Ellen Rosenstein took her wheelchair-bound husband to see the museum on opening day. The 70-year-old born and raised Amsterdammer, who is Jewish, points to the Hollandsche Schouwburg across the street, telling me her father escaped over the roof of the former theatre that served as the last stop for tens of thousands of Dutch Jews before they were shipped to concentration camps.
“It’s a sad story,” she says of what happened to Holland’s Jews. “It would be nice if the museum wasn’t necessary to have here, but it is very necessary to have it here.”

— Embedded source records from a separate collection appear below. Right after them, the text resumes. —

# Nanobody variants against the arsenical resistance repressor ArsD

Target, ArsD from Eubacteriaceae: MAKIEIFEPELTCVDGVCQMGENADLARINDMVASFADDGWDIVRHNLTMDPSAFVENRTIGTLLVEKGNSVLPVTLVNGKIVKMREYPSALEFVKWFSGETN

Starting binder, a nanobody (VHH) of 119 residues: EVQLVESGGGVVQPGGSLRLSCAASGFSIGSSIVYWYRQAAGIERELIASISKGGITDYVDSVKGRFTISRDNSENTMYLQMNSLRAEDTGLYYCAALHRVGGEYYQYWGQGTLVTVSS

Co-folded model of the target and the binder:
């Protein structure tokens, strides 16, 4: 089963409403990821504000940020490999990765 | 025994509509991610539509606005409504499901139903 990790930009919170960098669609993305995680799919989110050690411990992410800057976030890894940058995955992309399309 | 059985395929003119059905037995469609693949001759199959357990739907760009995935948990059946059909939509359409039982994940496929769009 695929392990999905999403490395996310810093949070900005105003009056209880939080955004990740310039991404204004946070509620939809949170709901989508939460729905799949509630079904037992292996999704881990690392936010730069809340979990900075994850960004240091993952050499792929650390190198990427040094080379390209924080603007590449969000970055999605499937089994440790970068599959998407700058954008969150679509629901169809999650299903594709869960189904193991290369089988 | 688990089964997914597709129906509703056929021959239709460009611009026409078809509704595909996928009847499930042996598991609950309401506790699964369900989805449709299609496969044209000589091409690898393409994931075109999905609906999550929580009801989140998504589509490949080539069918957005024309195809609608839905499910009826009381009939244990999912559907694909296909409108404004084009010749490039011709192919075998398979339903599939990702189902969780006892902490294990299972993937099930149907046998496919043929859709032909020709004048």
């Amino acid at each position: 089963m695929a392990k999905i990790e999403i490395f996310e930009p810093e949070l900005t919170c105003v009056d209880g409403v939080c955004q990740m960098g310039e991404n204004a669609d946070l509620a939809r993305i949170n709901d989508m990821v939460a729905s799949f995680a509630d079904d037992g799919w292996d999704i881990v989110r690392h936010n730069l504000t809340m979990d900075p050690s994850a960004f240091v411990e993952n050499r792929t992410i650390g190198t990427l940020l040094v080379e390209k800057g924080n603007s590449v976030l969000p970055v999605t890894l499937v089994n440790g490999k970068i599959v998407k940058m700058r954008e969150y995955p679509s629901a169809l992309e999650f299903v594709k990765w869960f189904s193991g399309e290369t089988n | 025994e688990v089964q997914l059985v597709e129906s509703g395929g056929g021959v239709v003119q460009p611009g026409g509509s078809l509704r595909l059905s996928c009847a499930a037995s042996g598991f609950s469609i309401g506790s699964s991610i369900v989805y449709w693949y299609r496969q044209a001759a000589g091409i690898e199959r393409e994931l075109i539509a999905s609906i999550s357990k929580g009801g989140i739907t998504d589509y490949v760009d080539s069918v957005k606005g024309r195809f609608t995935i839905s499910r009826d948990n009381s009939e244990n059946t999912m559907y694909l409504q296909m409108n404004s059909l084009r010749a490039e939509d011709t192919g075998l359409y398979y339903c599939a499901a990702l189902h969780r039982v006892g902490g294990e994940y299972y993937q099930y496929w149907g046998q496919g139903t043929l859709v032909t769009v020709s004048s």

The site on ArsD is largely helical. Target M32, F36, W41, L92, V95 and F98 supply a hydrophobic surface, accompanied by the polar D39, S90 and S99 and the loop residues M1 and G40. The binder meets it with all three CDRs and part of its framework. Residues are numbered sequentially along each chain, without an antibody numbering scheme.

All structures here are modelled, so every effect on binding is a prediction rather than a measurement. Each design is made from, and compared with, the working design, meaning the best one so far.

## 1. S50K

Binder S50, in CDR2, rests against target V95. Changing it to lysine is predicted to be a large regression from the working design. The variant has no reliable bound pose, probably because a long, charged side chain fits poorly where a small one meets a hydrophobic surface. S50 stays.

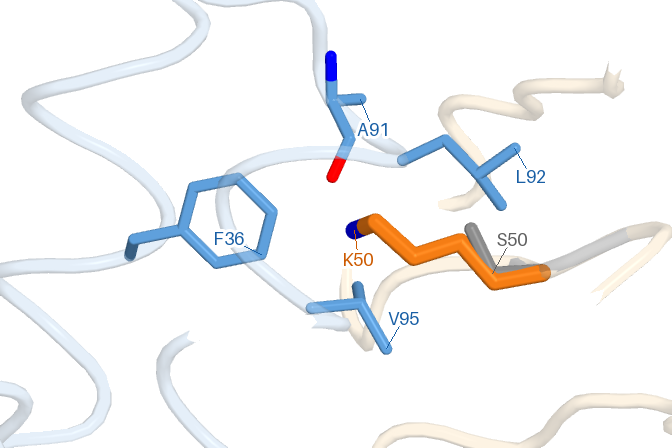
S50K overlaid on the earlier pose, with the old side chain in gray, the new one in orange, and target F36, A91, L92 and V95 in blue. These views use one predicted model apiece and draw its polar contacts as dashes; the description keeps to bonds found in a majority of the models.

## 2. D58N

Retiree Sien (67) from Middelburg says the museum does a good job showing why people do what they do, making choices between good and evil. “You just need simple measures, every day a little bit more, and then people are not seen as people anymore,” she says. “And we see it happening now in Gaza and Sudan and the US, what can happen if someone like Trump comes along. You see it everywhere. It’s good there were protests because it’s very important to see also what happens in Palestine and Israel, what Israel and Hamas do.”
The Occupation
When I was in the West Bank a decade ago on a Swedish NGO-organised trip to see the conflict from an international humanitarian law perspective, I witnessed some of the effects of occupation first-hand.
There were the roads only Israelis and us foreigners could travel on and the other ones open to Palestinians. There was our fixer who we could never take out to dinner because if she wasn’t back in Ramallah by the night-time curfew, she’d lose her right to work in Israel. There is one civilian justice system for Israeli citizens, another separate military court system for Palestinians.
When Gringoud talks about the rights of Jews in the Nazi-occupied Netherlands being slowly stripped away until they were non-citizens, I can’t help think of the Palestinians I met in the West Bank. I cannot see the museum in a historical vacuum. In fact, I’m wondering if the Netherlands’ newest museum will serve as a blueprint for the museums of current and future war crimes victims.
In my darker moments, it makes me wonder why museums bother documenting a past at all when nothing ever changes in the present. Walking through the museum’s exhibitions, I’m reminded that we humans never learn, except maybe what to expect. (And even then, add on two atrocities you never thought were possible. As in flying a plane full of people into a building full of people. For example.)
Never again is always.
“What do you want people who come to this museum to walk away with?” I asked Gringoud.
“I want people not to be indifferent,” she tells me. “I want people to think about what humans can do to other humans. And also, to determine what is their role in our society. To be caring. That’s what I want them to walk away with.”
Sounds very much like the present to me.